Button parla di Hamilton nella sua autobiografia: “un tipo misterioso”

Con l’uscita della sua autobiografia ‘Life to the limit’, Jenson Button torna a parlare del suo rapporto con Lewis Hamilton, all’epoca di quando erano compagni di squadra alla McLaren-Mercedes (2010-2012). L’ex-pilota britannico, in particolare, racconta di un episodio particolare durante il Gran Premio di Turchia del 2010, quando i due piloti rischiarono il contatto dopo non aver rispettato un ordine di scuderia.

“A metà della prima stagione ero davanti a Lewis in classifica” – scrive il campione del mondo 2009 – “Poteva essere battuto dal compagno? Probabilmente no, ma lui è un pilota e sono sicuro che ha apprezzato la sfida come lo feci io. E’ per questo che facciamo questo lavoro. Personalmente con me fu carino, ma forse era un po’ infastidito dalla situazione. Onestamente penso che non fosse contento e le cose peggiorarono un po’ in Turchia quando rischiammo lo scontro”.

“Sul podio ci fu il classico momento di “gelo” come lo definirebbe la stampa, con una festa “muta”. Il fatto è che venne da me dicendo: mi hai superato senza rispettare gli ordini di scuderia? Aveva vinto. Gesù. “No”, gli dissi, “non ti ho mai detto che non lo avrei fatto”.

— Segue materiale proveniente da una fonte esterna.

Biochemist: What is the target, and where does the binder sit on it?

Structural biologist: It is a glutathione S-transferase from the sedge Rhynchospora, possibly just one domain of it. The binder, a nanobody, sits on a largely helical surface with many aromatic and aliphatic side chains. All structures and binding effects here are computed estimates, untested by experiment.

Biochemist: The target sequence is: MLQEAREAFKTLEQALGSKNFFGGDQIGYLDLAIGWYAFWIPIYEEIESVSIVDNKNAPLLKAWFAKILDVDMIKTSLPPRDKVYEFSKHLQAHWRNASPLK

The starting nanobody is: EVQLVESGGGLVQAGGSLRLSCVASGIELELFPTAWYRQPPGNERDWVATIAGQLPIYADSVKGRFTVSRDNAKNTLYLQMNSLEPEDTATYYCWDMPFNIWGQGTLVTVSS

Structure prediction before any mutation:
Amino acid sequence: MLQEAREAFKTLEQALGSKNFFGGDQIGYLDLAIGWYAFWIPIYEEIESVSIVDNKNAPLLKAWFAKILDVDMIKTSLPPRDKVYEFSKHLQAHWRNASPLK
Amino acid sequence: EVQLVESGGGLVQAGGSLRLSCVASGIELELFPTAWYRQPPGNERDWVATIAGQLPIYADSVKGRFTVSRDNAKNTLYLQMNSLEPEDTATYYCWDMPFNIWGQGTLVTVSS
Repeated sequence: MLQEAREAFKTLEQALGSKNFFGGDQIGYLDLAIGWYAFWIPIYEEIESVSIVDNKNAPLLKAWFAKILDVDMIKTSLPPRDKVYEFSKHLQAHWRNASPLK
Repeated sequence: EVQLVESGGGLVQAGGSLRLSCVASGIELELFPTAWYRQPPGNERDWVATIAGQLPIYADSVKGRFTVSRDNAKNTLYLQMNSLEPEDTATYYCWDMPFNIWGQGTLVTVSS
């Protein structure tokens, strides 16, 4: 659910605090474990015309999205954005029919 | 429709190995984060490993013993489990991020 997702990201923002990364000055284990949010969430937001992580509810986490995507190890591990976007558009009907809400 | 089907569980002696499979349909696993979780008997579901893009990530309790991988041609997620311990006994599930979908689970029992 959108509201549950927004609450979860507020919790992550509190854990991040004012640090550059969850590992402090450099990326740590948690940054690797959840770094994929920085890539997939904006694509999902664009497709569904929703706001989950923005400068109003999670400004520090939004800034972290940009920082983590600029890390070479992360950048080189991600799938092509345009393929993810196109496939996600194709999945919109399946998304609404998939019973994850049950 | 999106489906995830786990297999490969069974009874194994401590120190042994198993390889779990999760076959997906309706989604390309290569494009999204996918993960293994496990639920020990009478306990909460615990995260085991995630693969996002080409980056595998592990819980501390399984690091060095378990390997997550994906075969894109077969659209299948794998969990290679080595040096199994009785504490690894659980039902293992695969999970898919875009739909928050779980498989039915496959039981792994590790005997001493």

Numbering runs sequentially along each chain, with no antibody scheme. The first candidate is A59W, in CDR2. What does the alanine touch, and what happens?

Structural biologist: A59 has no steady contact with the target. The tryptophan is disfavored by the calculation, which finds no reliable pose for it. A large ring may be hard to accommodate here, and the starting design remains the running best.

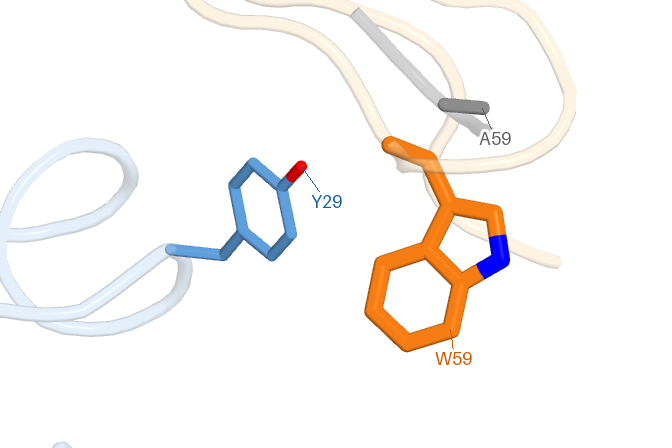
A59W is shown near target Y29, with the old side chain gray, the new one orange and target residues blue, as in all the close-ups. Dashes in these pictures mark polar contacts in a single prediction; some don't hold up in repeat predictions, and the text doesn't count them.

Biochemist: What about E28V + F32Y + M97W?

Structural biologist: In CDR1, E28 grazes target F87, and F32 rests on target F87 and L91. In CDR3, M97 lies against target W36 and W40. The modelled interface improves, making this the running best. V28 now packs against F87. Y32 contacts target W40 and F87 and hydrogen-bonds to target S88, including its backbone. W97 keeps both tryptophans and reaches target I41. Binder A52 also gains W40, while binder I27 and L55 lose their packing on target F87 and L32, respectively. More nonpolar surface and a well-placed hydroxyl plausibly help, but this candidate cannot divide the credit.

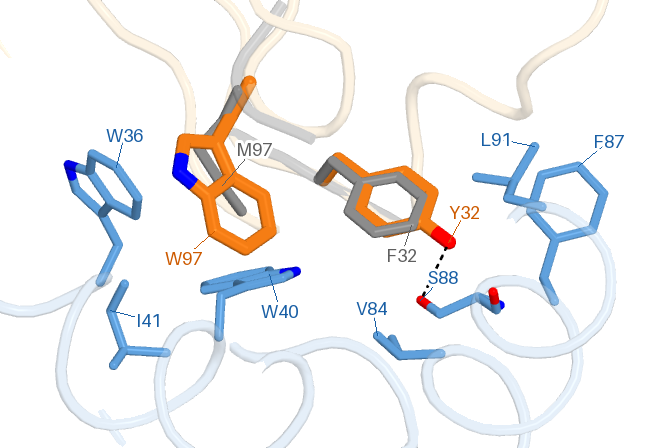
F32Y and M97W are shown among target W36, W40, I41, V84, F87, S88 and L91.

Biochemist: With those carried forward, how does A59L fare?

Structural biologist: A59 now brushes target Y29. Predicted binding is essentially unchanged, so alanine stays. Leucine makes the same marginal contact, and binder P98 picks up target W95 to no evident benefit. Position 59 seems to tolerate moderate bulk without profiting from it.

“Questo gli fece pensare che il team era dalla mia parte anziché dalla sua, anche se non ha mai spiegato perché avrebbe poi dovuto esserlo dato che eravamo in corsa per una doppietta e, a parte per il punto di vista dei nostri ingegneri, nessuno avrebbe voluto mandare a monte un risultato del genere. Era un po’ scocciato, forse oltre il dovuto e la prova era che dietro i sorrisi non c’era buonumore”.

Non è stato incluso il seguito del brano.